Être un géant, ça implique de la maladresse, de la lourderie. Tout joue contre nous. Les lois de la physique, la gravité, les hauteurs. Les bras et les jambes du géant peuvent abattre un arbre à la moindre inattention. Être géant, c’est ne pas toujours être conscient et comprendre la portée de nos gestes. D’une gorgée d’eau on peut assécher un lac. D’un pas vers l’avant on peut écraser un rocher. On doit constamment être sur nos gardes. À la longue, ça épuise.

De géant, il n’y a pas que les membres. Il y a aussi le cœur. Un cœur capable d’aimer à l’infini. Mais un cœur capable d’une souffrance immense. Tout est plus grand, plus gros, plus fort. Le géant peut soulever des maisons. Le géant peut aussi tomber de très haut. Les larmes du géant peuvent inonder une plaine. Alors il se retient. Et nous on y croit. On se dit que les géants, ça ne pleure pas.

Être géant, c’est vivre la démesure dans un monde ou tout doit être mesuré. Être géant, c’est avoir constamment peur du poids qu’on impose dans un monde où tout est soupesé. Être géant, c’est pouvoir toucher le ciel en sachant qu’on ne pourra jamais voler.

Le géant observe. Par nécessité, pour comprendre un monde qui est souvent trop loin. Il préfère se retirer, regarder, comprendre.

Les géants tombent forts. Leur chute est presqu’impossible à freiner du haut de nos trois pommes. On regarde la descente, tel un arbre centenaire qui s’affale tranquillement. On est à la fois subjugué par l’étendu des dégâts et incrédule face à cette faiblesse. Qui aurait cru qu’une tour si haute et si forte puisse tomber?

Les géants protègent ceux qu’ils aiment. Par devoir, par responsabilité.

Mais qui protège les géants?

Les géants se sentent souvent seuls. C’est difficile de voir les gens au sol quand on est si grand. Il faut attirer leur attention et leur montrer qu’on est tout près. Ça les rassure.

Les géants ont peur de trébucher. C’est difficile de faire des boucles avec d’aussi gros doigts. On doit s’assurer que leurs chaussures sont bien attachées. Ça leur donne confiance.

Les géants ont besoin de beaucoup d’amour. C’est difficile d’entendre les murmures quand nos oreilles sont si hautes. Il faut leur dire qu’on les aime le plus fort qu’on peut! Ça les fait sourire.

Les géants ont l’air puissant, invincible.
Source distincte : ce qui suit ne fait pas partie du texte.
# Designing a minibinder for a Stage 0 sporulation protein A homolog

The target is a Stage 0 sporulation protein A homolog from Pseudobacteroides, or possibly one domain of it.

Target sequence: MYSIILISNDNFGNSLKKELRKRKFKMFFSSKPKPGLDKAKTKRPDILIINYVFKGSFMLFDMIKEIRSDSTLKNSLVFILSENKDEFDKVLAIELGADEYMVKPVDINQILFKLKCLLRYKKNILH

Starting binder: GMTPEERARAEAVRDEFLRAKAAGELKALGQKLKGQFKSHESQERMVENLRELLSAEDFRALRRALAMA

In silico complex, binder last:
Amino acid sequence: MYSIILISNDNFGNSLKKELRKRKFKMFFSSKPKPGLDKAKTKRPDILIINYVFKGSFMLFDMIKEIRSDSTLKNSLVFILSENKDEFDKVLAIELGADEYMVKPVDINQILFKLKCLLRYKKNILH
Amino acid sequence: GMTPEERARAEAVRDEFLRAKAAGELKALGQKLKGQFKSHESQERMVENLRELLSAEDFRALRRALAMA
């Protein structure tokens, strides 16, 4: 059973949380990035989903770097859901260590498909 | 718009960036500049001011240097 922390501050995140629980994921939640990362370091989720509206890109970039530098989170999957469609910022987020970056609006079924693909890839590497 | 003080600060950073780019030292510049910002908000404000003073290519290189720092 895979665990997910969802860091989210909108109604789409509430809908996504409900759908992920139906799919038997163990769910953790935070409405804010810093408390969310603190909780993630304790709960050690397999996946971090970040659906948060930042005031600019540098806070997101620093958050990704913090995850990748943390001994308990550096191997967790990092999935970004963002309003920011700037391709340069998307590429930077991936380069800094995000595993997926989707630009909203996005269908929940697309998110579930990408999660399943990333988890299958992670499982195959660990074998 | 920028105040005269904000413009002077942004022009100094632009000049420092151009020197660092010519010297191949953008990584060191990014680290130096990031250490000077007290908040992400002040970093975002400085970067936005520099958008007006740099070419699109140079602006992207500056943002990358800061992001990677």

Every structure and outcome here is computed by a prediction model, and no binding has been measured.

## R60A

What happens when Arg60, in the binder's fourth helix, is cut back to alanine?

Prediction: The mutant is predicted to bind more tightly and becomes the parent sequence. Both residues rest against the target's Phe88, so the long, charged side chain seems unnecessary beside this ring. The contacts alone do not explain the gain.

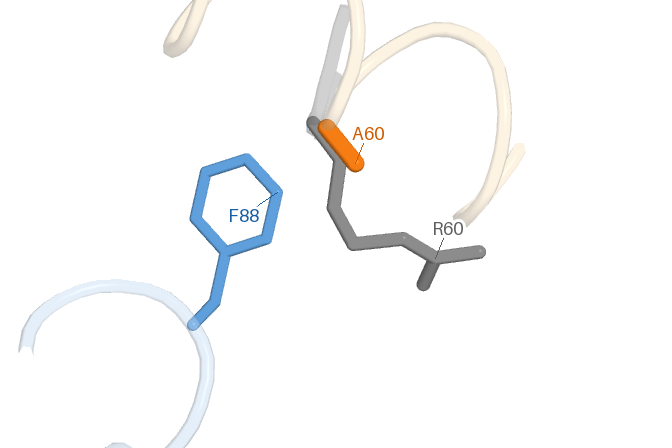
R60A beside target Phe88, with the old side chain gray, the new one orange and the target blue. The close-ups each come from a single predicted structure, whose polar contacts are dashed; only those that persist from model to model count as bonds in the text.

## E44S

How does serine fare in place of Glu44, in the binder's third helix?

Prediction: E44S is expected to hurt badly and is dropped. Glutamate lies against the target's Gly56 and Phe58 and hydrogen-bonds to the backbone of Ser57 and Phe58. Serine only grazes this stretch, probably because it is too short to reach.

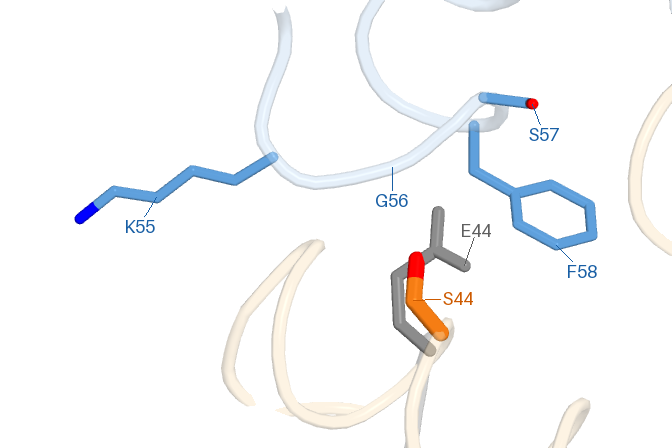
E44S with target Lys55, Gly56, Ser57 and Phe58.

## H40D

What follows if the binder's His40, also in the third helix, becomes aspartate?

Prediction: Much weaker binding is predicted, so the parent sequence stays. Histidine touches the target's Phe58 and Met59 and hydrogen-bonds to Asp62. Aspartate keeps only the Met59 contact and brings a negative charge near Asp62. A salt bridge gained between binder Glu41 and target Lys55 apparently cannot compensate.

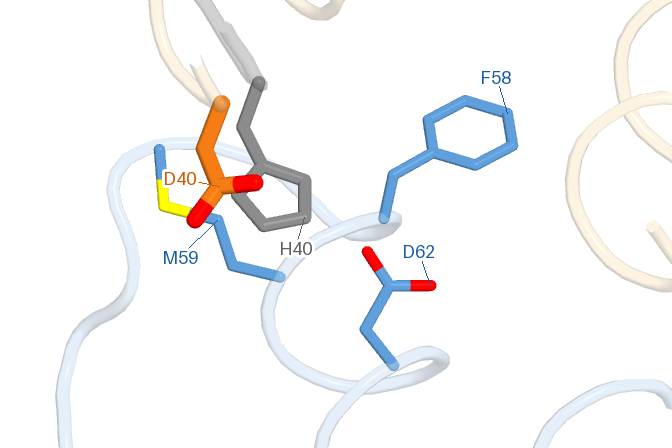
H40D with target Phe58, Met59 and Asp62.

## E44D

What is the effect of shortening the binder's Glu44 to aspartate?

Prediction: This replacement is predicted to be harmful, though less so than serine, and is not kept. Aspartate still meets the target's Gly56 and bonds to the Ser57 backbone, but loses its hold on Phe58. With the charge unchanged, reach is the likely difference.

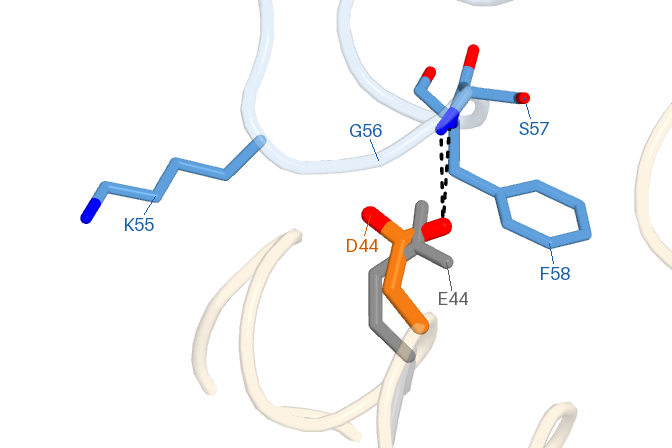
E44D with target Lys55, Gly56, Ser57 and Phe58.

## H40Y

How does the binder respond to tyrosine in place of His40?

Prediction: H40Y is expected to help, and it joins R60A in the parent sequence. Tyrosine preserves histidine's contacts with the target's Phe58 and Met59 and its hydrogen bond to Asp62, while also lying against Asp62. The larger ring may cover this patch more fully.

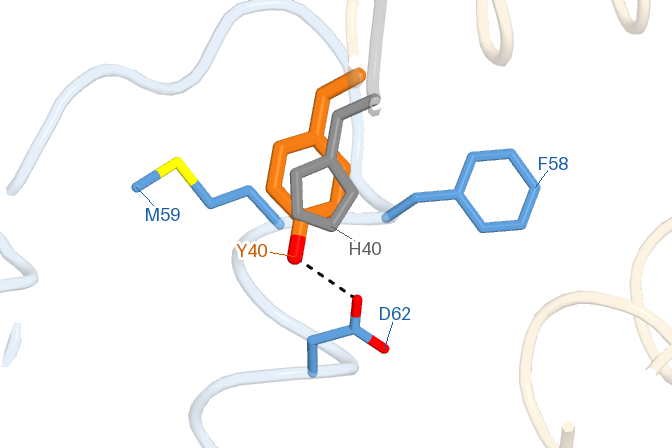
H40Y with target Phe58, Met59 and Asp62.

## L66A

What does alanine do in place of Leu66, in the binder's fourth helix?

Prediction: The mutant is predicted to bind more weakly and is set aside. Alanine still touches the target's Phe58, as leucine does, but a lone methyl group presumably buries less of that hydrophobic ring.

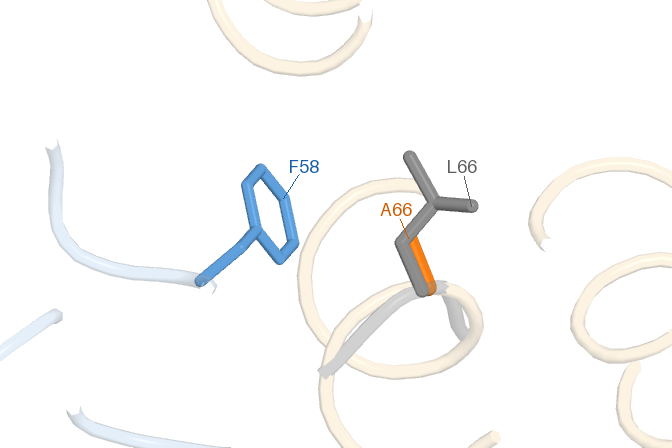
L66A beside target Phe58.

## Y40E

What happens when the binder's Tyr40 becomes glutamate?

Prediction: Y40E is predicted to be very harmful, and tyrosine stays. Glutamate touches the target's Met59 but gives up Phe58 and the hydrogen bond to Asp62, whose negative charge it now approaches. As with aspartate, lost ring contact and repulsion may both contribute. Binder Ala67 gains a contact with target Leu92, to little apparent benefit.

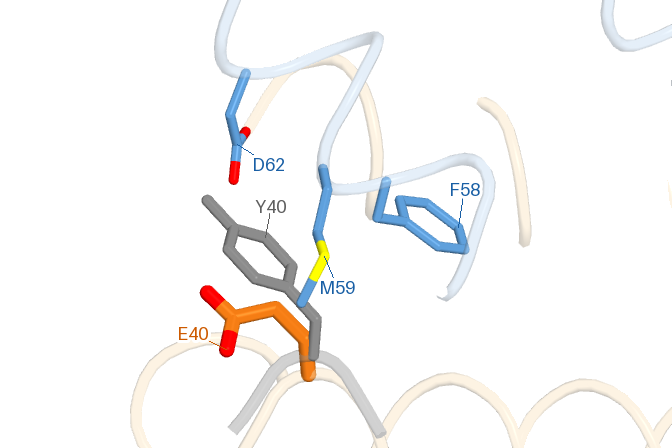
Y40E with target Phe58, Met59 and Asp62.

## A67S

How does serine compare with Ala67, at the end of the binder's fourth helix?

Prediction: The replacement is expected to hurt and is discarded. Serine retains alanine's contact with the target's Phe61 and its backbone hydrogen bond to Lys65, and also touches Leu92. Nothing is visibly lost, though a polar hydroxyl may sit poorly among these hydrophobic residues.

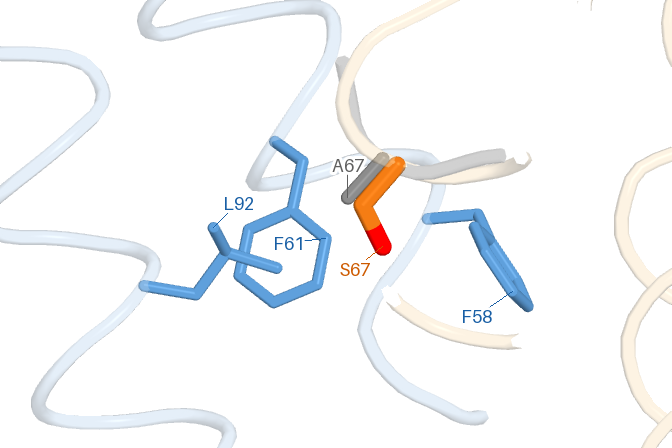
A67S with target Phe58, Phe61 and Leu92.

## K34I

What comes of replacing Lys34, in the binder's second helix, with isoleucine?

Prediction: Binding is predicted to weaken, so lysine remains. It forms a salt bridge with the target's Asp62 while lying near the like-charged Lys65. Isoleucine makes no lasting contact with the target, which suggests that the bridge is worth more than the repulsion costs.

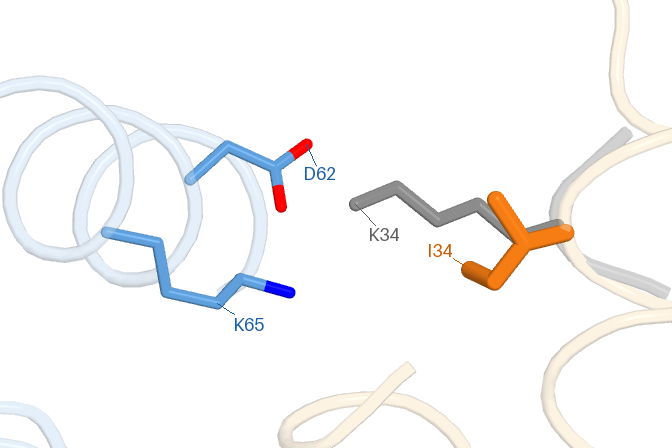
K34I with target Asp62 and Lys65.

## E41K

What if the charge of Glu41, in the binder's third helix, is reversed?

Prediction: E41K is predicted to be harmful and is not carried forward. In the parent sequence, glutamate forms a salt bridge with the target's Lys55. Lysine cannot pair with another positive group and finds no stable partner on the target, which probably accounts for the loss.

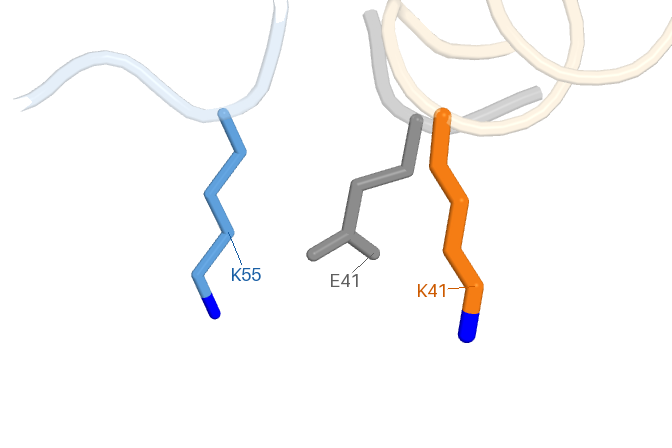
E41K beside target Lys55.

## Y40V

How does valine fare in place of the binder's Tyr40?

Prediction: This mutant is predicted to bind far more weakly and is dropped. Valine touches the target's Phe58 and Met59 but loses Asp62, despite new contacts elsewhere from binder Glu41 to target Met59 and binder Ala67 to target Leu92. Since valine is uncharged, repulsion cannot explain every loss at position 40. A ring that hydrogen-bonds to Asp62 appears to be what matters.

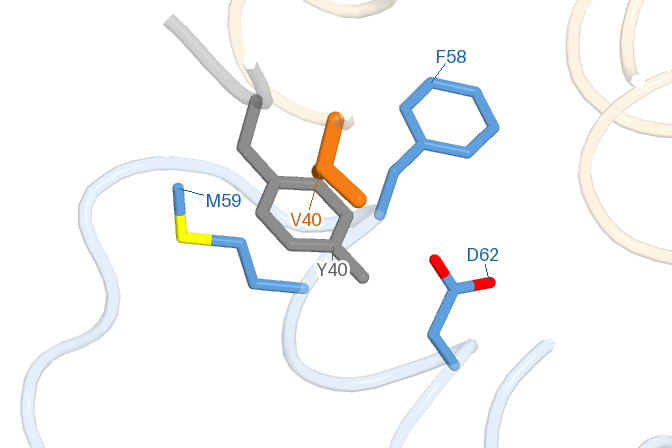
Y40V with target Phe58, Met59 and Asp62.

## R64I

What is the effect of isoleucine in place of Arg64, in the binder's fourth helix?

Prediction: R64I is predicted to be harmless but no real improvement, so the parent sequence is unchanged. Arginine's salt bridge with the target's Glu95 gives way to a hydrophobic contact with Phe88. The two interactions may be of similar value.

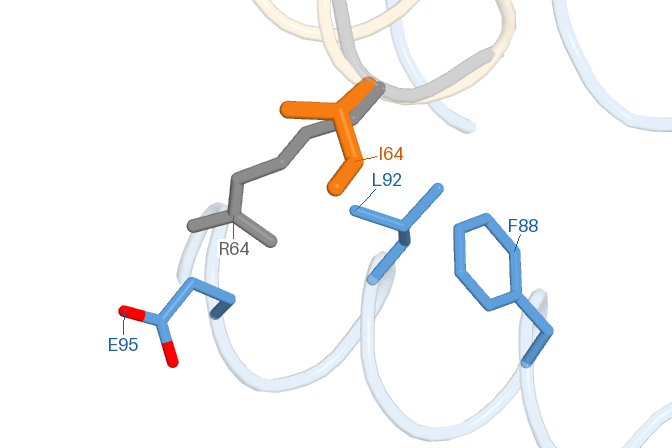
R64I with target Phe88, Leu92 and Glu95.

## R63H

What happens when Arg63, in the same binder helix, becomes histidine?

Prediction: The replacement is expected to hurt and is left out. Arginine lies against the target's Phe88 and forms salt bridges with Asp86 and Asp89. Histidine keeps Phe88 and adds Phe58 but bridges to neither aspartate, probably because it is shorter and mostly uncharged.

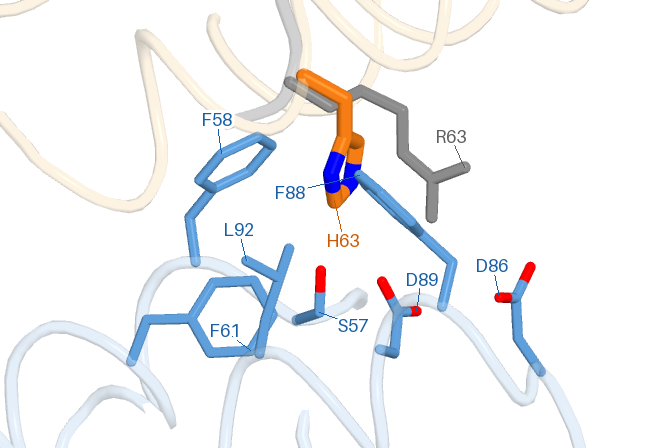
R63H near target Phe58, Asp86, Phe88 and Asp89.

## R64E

Mais quand ils disparaissent, ils laissent un vide immense.

Heureusement, leurs traces sont si grandes et profondes qu’on ne pourra jamais les effacer. C’est même l’endroit parfait pour y faire pousser des fleurs.

J’ai eu la chance de connaître un géant. Il n’était ni légende, ni conte. Il était réel. C’était le plus beau des géants. Il fait maintenant parti d’une histoire. Comme tous les géants avant lui.